### Activity
Search the data for the word "structures" and copy every line that contains it.

### Data to process

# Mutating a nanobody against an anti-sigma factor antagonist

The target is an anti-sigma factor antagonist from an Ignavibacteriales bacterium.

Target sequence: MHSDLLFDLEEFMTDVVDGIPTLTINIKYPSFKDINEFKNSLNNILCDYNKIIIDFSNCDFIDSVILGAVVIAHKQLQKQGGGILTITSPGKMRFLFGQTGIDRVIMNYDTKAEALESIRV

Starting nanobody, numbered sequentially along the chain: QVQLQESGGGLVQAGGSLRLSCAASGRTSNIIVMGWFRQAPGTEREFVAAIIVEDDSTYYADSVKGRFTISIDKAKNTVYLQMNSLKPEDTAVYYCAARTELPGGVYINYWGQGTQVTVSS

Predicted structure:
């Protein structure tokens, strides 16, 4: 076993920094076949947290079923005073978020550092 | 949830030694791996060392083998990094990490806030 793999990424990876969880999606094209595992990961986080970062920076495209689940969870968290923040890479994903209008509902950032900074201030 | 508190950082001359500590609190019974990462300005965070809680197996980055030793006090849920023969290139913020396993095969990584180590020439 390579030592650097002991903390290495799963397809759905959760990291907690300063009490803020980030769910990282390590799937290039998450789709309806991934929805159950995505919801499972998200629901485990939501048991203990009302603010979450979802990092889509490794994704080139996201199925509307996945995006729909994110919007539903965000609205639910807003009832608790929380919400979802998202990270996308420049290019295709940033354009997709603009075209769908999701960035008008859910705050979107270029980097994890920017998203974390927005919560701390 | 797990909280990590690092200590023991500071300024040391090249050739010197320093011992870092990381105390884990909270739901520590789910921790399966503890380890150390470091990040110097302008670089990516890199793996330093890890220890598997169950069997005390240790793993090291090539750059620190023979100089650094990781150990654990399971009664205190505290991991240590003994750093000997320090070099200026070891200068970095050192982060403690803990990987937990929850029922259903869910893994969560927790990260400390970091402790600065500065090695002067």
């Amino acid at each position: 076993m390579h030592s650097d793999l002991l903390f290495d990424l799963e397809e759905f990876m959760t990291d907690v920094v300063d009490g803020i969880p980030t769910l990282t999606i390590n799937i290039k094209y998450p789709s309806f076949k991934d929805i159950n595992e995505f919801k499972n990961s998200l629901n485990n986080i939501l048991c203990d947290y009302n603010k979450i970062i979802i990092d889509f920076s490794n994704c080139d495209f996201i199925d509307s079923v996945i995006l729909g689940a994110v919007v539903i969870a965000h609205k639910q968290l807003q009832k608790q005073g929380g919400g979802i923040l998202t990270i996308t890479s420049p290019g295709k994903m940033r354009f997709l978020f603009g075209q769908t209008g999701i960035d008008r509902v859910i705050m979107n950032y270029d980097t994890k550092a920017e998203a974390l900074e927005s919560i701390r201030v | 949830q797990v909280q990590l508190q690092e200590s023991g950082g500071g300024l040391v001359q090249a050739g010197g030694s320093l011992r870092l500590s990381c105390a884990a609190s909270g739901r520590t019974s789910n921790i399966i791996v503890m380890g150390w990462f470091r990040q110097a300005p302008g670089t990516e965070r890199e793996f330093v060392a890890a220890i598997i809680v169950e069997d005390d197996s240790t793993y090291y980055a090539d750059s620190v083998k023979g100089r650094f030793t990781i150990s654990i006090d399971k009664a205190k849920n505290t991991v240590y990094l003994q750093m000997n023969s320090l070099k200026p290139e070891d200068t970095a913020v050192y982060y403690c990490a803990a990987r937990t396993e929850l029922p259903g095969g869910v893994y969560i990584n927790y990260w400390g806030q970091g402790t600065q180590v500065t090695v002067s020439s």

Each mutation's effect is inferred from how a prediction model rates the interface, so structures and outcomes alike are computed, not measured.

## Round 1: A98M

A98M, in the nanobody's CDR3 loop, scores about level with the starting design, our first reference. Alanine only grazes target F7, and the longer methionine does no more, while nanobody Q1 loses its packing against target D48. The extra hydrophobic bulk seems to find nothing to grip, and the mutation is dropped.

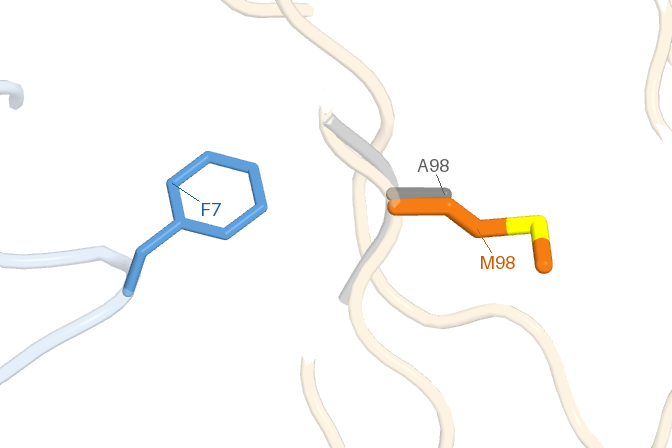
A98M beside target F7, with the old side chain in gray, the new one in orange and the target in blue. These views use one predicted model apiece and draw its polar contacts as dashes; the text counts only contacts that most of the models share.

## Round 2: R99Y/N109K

---

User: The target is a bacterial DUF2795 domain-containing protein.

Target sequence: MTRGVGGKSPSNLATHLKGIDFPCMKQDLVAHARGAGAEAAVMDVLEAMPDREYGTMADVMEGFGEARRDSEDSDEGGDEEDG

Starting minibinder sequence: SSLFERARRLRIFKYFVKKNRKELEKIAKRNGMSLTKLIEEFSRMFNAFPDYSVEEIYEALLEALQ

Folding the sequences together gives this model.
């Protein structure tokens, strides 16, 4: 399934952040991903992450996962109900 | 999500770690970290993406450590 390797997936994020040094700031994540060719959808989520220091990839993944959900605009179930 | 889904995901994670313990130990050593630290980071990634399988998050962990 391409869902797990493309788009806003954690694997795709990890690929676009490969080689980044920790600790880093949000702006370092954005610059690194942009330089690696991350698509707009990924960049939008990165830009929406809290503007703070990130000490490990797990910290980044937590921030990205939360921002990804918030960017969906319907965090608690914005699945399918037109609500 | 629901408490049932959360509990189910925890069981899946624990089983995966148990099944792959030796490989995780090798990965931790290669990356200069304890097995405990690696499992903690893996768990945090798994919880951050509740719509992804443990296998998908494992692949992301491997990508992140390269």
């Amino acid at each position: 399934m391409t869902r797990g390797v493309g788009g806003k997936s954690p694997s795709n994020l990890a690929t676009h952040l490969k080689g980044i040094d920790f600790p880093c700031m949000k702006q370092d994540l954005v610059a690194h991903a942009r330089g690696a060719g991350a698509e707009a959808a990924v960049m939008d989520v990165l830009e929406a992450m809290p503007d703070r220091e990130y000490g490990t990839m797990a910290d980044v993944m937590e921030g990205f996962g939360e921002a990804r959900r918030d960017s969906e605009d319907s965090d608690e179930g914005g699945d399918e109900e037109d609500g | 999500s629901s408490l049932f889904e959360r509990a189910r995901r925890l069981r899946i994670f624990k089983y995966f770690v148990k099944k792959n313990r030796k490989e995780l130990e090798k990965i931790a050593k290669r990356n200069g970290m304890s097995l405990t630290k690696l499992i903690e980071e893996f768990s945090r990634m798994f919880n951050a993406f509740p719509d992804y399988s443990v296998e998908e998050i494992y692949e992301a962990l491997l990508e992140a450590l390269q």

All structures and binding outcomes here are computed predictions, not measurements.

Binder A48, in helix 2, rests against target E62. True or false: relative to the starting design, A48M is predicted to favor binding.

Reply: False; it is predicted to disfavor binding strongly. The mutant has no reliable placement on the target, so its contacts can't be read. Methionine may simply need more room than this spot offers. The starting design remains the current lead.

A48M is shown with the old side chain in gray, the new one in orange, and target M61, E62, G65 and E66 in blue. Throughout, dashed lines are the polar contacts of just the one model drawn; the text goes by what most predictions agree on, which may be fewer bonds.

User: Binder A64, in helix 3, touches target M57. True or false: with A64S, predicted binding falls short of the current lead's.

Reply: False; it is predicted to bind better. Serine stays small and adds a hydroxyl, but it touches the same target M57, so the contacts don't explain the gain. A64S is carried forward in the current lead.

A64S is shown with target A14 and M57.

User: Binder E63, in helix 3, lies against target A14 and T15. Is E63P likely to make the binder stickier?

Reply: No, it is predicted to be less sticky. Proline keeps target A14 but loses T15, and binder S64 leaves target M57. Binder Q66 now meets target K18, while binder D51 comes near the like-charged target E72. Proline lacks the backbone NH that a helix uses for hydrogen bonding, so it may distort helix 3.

--

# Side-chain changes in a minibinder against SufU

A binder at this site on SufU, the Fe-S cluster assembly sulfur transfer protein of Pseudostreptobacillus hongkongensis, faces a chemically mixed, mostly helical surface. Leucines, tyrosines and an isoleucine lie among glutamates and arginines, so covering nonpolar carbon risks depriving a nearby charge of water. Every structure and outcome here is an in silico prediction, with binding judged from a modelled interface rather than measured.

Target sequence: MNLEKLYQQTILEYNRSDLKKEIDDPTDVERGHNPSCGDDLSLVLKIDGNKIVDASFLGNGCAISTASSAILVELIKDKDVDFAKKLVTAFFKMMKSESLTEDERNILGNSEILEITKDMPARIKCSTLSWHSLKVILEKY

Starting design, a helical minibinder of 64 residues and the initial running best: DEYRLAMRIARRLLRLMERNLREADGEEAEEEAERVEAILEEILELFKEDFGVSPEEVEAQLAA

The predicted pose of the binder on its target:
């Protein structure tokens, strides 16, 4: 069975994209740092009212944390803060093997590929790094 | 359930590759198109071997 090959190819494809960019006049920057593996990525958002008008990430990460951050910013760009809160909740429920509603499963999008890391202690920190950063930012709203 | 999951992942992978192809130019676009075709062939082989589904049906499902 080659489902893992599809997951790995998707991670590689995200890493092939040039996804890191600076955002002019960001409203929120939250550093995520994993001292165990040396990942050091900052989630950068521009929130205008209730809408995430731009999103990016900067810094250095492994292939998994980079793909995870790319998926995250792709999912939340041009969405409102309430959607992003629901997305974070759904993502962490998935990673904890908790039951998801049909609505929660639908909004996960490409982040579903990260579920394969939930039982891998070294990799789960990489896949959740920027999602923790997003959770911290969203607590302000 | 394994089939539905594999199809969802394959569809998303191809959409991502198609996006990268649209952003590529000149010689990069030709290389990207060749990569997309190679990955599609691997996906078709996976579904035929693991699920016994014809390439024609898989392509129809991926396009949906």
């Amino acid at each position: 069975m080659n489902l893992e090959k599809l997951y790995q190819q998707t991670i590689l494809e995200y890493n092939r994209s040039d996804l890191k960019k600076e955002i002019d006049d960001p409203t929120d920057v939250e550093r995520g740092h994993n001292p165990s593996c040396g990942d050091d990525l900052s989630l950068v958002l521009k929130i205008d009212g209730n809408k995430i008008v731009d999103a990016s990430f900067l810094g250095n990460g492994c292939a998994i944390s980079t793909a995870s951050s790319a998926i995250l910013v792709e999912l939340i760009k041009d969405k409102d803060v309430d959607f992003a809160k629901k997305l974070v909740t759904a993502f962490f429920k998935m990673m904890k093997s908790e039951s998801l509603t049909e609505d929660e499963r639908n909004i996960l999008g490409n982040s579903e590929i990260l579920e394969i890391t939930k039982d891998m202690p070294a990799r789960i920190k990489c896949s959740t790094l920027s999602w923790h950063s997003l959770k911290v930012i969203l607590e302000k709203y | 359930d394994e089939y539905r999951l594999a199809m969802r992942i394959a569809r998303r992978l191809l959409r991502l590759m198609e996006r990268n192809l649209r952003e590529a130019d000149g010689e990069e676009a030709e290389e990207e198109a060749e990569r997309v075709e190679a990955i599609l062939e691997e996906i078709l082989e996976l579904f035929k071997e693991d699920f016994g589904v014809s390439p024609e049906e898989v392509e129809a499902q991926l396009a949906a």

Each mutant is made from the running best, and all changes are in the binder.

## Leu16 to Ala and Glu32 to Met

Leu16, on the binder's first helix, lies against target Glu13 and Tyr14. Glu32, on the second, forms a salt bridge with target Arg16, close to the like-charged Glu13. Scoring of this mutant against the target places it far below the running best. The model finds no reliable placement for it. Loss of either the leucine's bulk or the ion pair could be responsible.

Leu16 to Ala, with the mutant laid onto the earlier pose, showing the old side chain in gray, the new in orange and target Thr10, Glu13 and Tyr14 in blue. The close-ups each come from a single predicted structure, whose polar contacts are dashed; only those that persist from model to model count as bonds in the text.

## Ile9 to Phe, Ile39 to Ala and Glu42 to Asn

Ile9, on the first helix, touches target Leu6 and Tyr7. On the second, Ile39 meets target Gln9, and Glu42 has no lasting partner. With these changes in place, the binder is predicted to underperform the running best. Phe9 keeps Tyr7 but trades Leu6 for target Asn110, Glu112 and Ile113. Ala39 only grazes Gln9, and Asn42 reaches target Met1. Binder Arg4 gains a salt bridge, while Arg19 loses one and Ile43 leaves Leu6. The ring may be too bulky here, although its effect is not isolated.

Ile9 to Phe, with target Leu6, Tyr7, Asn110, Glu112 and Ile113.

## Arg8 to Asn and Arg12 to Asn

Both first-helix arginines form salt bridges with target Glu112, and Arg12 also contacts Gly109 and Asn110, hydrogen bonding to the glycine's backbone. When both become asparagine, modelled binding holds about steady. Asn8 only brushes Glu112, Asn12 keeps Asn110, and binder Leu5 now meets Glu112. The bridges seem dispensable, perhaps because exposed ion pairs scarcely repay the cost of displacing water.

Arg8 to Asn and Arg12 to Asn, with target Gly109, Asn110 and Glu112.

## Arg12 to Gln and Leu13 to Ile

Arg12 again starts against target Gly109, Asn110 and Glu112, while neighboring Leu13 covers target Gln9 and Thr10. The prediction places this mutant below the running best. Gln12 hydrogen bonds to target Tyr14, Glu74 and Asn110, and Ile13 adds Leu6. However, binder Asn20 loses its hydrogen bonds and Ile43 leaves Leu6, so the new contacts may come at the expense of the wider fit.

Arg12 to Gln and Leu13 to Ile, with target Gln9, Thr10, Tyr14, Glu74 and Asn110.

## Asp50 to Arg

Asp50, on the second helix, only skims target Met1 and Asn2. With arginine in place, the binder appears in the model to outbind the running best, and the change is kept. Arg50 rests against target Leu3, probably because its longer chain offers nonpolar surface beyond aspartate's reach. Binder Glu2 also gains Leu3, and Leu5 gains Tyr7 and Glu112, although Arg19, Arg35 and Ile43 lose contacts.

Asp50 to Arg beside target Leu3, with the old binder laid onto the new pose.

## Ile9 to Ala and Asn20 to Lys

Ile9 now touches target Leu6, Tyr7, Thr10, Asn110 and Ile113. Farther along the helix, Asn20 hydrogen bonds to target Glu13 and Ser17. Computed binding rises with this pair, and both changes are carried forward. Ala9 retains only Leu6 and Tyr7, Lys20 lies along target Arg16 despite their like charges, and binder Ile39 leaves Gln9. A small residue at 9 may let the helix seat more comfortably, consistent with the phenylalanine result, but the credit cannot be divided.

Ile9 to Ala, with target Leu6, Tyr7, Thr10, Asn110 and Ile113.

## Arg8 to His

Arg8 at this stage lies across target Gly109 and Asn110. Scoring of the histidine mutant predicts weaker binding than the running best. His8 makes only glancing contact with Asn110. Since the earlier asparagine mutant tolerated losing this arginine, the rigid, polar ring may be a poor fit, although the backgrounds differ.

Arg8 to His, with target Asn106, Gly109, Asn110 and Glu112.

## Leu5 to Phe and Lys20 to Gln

### Exercise result
Each mutation's effect is inferred from how a prediction model rates the interface, so structures and outcomes alike are computed, not measured.
All structures and binding outcomes here are computed predictions, not measurements.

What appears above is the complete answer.